Your First Environment#
Let’s create a simple locomotion environment where a quadruped robot learns to walk forward. Here’s a complete environment:
""" A simple Go2 robot locomotion environment"""
import torch
import genesis as gs
from genesis_forge import ManagedEnvironment
from genesis_forge.managers import (
RewardManager,
TerminationManager,
EntityManager,
ObservationManager,
PositionActionManager,
)
from genesis_forge.mdp import reset, rewards, terminations
class MyFirstEnv(ManagedEnvironment):
def __init__(
self,
num_envs: int = 1,
dt: float = 1/50, # 50Hz control frequency
max_episode_length_s: int = 20,
headless: bool = True,
):
super().__init__(
num_envs=num_envs,
dt=dt,
max_episode_length_sec=max_episode_length_s,
)
# Build the simulation scene
self.scene = gs.Scene(
show_viewer=not headless,
sim_options=gs.options.SimOptions(dt=self.dt, substeps=2),
)
self.scene.add_entity(gs.morphs.Plane())
self.robot = self.scene.add_entity(
gs.morphs.URDF(
file="urdf/go2/urdf/go2.urdf", # this is loaded from the genesis lib
pos=[0.0, 0.0, 0.4],
quat=[1.0, 0.0, 0.0, 0.0],
),
)
def config(self):
"""Configure managers"""
# Set target velocity (forward at 0.5 m/s)

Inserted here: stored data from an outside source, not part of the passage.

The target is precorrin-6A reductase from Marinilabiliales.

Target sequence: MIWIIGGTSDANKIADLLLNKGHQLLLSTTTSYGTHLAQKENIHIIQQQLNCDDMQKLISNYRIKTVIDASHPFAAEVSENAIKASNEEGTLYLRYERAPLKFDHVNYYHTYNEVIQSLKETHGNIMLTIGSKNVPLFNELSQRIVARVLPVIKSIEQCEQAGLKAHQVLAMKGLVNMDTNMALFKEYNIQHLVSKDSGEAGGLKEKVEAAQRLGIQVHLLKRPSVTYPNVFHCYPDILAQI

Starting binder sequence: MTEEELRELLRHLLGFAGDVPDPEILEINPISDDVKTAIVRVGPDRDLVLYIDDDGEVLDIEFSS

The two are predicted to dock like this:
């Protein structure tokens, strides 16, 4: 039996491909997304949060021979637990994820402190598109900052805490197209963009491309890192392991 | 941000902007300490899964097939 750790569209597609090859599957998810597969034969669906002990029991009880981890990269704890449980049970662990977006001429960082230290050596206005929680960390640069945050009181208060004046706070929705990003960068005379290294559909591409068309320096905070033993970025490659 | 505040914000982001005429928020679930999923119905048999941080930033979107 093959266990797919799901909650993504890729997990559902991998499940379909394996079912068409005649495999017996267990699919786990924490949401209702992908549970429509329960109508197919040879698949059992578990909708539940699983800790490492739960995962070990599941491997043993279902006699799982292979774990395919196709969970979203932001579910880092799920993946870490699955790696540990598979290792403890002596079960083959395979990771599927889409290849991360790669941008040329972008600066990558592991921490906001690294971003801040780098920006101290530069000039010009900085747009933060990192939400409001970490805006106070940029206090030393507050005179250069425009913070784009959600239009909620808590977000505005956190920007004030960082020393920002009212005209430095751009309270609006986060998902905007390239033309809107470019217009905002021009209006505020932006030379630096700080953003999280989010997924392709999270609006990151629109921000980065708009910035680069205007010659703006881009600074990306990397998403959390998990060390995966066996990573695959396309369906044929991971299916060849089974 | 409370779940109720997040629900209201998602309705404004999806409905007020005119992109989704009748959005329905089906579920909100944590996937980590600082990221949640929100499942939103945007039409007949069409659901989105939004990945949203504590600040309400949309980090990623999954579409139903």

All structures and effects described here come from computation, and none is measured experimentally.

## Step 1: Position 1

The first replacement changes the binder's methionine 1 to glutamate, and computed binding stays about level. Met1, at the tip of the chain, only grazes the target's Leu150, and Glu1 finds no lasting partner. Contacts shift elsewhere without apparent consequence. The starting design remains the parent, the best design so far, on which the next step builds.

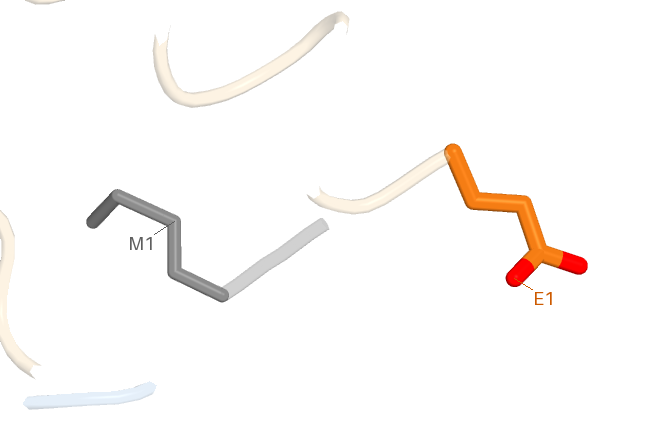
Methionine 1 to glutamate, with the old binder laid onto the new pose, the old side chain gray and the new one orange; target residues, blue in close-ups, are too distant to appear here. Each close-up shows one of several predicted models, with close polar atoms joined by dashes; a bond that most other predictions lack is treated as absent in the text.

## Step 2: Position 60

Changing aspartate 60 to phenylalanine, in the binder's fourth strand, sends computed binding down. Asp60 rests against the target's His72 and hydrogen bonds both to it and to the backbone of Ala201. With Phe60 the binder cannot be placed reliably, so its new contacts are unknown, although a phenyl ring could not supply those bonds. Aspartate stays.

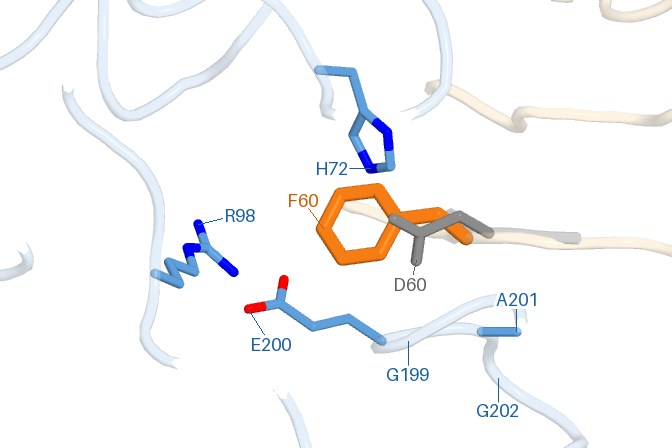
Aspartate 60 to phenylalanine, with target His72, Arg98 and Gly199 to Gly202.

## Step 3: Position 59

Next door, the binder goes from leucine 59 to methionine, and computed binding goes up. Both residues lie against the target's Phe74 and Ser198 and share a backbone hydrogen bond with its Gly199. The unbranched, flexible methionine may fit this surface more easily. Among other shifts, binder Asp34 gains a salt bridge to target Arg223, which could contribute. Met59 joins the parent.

self.target_vel = torch.zeros((self.num_envs, 3), device=gs.device)
self.target_vel[:, 0] = 0.5 # X-axis velocity
# Entity Manager - Handles robot resets
self.robot_manager = EntityManager(
self,
entity_attr="robot",
on_reset={
"position": {
"fn": reset.position,
"params": {
"position": [0.0, 0.0, 0.4],
"quat": [1.0, 0.0, 0.0, 0.0],
},
},
},
)
# Action Manager - Maps step actions to joint positions
self.action_manager = PositionActionManager(
self,
joint_names=[".*"], # Control all joints
default_pos={
".*_hip_joint": 0.0,
"FL_thigh_joint": 0.8,
"FR_thigh_joint": 0.8,
"RL_thigh_joint": 1.0,
"RR_thigh_joint": 1.0,
".*_calf_joint": -1.5,
},
scale=0.25, # Scale actions
use_default_offset=True, # DOF actions are relative to the default_pos positions
# PD controller gains
pd_kp=20,
pd_kv=0.5,
)
# Reward Manager - Defines what behaviors to encourage
RewardManager(
self,
logging_enabled=True,
cfg={
# Maintain target height
"base_height": {
"weight": -50.0,
"fn": rewards.base_height,
"params": {"target_height": 0.3},
},
# Track forward velocity
"velocity_tracking": {
"weight": 1.0,
"fn": rewards.command_tracking_lin_vel,
"params": {"command": self.target_vel[:, :2]},
},
# Minimize vertical motion
"vertical_velocity": {
"weight": -1.0,
"fn": rewards.lin_vel_z_l2,
},
# Encourage smooth actions
"action_smoothness": {
"weight": -0.005,
"fn": rewards.action_rate_l2,
},
},
)
# Termination Manager - Defines when episodes end
self.termination_manager = TerminationManager(
self,
logging_enabled=True,
term_cfg={
# Episode should end (timeout) when it hits the max episode length
"timeout": {
"fn": terminations.timeout,
"time_out": True,
},
# Terminate if the robot is falling over
"fall_over": {
"fn": terminations.bad_orientation,
"params": {"limit_angle": 10}, # degrees
},
},
)
# Observation Manager - Defines what the agent observes
ObservationManager(
self,
cfg={
"angular_velocity": {
"fn": lambda env: self.robot_manager.get_angular_velocity(),
"scale": 0.25,
},
"linear_velocity": {
"fn": lambda env: self.robot_manager.get_linear_velocity(),
"scale": 2.0,
},
"projected_gravity": {
"fn": lambda env: self.robot_manager.get_projected_gravity(),
},
"joint_positions": {
"fn": lambda env: self.action_manager.get_dofs_position(),
},
"joint_velocities": {
"fn": lambda env: self.action_manager.get_dofs_velocity(),
"scale": 0.05,
},
"actions": {
"fn": lambda env: self.action_manager.get_actions(),
},
},
)
Training Your Agent#
Now let’s train a policy using RSL-RL:
import genesis as gs
from genesis_forge.wrappers import RslRlWrapper, VideoWrapper
from rsl_rl.runners import OnPolicyRunner
from my_first_env import MyFirstEnv
# Initialize Genesis
gs.init(backend=gs.gpu) # Use gs.cpu if no GPU available
# Create environment with 4096 parallel simulations
env = MyFirstEnv(num_envs=4096, headless=True)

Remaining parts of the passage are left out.